**Instructions to follow**
The expected output is exactly the lines below, starting at the line with "H:L100A among R12, D16, S17 and Y18." and ending at the line with "Expert: No, it", both included; no other line belongs in it.

**Records for this task**
——————————

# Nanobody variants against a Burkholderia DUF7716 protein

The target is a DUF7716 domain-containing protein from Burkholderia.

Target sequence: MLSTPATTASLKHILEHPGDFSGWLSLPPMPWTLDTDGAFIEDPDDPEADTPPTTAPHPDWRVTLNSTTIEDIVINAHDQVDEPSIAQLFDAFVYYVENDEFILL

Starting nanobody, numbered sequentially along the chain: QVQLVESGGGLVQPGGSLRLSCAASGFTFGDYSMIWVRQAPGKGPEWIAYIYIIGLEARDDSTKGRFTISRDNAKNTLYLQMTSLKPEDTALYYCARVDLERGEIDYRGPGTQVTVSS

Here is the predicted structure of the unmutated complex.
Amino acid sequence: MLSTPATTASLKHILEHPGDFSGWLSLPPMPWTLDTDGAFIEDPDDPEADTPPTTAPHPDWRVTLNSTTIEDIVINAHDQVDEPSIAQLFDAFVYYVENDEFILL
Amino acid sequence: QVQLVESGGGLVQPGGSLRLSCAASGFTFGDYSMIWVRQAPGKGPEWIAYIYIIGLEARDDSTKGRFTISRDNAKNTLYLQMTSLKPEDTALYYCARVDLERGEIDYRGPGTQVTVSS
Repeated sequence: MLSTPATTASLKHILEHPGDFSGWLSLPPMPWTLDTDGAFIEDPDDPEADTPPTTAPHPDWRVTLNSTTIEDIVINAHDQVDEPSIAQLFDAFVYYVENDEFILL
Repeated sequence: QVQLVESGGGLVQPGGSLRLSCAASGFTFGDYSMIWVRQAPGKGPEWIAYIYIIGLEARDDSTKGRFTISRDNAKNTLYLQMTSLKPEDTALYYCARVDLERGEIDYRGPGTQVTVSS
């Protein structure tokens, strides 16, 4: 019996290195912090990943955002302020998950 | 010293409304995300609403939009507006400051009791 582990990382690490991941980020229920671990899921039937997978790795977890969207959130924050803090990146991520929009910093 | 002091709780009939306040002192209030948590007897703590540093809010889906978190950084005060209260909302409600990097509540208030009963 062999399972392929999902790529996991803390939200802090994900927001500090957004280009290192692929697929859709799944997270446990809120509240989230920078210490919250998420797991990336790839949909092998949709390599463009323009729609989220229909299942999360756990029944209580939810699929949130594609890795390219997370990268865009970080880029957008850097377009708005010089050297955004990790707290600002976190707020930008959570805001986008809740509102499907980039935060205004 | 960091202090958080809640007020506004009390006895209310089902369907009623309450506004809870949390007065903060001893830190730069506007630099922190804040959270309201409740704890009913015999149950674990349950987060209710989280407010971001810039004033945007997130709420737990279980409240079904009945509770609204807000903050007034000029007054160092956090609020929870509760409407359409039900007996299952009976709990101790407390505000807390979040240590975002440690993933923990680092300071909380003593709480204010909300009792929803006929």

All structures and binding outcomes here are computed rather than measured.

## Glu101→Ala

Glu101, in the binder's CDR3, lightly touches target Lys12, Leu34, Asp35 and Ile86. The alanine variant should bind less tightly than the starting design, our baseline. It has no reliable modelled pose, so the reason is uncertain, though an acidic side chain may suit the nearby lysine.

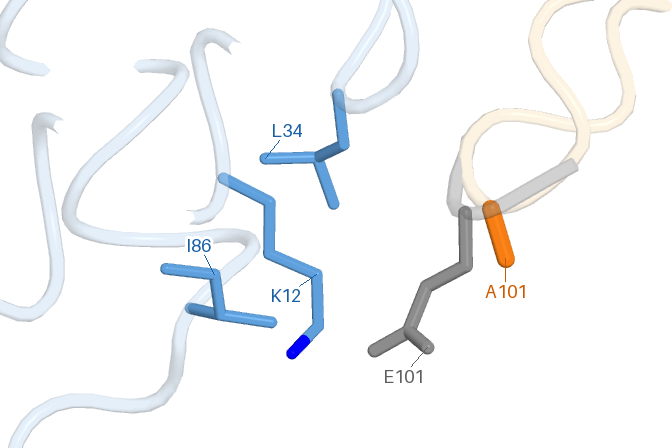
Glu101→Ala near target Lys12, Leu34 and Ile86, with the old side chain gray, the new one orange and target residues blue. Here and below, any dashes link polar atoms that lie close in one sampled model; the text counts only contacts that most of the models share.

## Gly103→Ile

——————————

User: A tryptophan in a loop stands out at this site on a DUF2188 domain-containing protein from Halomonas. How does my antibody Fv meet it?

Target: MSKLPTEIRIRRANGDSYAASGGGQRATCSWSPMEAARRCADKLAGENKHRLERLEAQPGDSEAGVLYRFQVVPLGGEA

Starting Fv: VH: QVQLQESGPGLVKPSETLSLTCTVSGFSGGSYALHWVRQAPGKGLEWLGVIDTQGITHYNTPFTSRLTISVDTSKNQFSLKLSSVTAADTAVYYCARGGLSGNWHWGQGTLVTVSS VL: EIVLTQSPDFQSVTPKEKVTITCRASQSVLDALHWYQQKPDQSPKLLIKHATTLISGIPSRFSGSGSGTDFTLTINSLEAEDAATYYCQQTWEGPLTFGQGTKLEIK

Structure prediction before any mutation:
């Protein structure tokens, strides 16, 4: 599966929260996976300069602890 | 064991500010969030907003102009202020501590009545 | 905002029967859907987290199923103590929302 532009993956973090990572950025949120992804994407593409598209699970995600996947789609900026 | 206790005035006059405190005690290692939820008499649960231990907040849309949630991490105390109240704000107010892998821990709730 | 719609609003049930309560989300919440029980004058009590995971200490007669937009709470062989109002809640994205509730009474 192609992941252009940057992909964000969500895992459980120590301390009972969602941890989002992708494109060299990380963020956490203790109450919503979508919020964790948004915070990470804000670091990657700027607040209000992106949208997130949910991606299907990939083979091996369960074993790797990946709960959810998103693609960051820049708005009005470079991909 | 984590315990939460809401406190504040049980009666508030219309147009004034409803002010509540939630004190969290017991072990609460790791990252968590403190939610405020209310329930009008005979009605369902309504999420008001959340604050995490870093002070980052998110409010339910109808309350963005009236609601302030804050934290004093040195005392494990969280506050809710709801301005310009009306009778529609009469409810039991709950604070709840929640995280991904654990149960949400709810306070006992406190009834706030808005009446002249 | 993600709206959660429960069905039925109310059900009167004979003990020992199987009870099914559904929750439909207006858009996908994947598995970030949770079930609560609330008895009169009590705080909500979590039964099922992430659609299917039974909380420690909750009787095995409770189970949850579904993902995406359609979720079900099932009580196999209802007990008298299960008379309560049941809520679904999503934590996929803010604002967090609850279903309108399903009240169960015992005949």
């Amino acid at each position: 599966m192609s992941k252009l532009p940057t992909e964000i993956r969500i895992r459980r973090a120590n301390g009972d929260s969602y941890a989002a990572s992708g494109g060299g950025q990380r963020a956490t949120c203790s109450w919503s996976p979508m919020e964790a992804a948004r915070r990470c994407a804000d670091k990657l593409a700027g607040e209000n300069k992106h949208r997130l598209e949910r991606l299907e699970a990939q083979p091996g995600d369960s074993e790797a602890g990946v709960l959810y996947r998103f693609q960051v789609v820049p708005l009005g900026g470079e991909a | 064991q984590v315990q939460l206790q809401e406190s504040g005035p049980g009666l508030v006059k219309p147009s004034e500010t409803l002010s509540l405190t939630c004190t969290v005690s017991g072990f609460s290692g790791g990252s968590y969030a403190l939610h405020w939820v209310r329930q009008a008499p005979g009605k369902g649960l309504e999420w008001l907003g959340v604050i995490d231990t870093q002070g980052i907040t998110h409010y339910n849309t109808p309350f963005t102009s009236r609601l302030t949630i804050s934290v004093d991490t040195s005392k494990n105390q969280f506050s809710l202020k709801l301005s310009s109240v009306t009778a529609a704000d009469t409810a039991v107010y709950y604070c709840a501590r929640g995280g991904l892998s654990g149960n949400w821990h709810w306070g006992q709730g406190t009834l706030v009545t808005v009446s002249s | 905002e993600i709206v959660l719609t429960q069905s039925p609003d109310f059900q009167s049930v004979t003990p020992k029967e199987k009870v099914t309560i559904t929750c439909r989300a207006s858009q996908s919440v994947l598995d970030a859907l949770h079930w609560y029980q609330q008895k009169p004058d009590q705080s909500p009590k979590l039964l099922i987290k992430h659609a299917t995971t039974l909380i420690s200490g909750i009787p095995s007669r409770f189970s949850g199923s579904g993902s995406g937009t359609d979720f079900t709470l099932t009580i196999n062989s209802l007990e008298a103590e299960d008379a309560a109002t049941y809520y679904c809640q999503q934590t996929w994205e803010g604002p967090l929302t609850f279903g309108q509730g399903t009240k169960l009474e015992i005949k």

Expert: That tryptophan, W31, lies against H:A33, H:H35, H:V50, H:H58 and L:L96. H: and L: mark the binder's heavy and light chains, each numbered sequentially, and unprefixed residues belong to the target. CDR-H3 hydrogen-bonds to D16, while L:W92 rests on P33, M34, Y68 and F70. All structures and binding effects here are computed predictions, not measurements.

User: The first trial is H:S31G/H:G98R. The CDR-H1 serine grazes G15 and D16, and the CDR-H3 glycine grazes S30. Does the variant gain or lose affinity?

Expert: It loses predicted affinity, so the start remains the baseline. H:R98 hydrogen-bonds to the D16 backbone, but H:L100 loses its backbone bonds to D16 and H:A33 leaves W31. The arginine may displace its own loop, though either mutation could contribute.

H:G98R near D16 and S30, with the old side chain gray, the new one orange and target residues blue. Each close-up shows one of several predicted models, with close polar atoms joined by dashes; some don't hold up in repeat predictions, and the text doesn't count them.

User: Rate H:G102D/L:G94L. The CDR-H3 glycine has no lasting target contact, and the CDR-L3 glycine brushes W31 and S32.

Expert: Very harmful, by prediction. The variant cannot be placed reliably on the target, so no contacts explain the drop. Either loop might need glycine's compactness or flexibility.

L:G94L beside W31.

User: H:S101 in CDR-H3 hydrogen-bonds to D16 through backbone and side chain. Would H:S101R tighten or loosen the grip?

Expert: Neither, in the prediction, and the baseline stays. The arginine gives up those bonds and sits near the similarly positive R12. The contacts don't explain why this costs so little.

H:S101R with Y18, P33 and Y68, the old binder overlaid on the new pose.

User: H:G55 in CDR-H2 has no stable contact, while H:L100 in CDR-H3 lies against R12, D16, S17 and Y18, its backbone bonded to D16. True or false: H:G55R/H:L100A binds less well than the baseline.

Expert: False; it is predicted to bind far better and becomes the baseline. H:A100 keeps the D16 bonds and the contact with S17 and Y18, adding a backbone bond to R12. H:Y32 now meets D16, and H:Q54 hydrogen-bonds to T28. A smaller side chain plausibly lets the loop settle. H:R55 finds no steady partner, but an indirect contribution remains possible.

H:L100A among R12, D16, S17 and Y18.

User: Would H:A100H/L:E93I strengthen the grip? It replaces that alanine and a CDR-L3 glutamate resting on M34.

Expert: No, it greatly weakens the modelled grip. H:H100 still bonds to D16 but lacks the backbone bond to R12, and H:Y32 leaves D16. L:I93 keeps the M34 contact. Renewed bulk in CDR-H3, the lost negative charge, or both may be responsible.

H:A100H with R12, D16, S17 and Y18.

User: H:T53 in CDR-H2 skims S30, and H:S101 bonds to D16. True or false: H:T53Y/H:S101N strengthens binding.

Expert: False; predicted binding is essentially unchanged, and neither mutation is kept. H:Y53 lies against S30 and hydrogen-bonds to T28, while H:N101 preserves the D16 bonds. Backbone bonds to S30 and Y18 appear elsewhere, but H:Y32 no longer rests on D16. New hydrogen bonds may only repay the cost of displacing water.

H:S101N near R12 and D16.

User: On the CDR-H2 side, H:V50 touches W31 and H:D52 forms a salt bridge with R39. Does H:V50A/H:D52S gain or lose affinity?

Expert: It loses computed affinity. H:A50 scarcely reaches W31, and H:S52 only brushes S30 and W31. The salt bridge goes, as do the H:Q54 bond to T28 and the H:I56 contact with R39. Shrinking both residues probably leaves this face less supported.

——————————

**Written answer**
H:L100A among R12, D16, S17 and Y18.

User: Would H:A100H/L:E93I strengthen the grip? It replaces that alanine and a CDR-L3 glutamate resting on M34.

Expert: No, it greatly weakens the modelled grip. H:H100 still bonds to D16 but lacks the backbone bond to R12, and H:Y32 leaves D16. L:I93 keeps the M34 contact. Renewed bulk in CDR-H3, the lost negative charge, or both may be responsible.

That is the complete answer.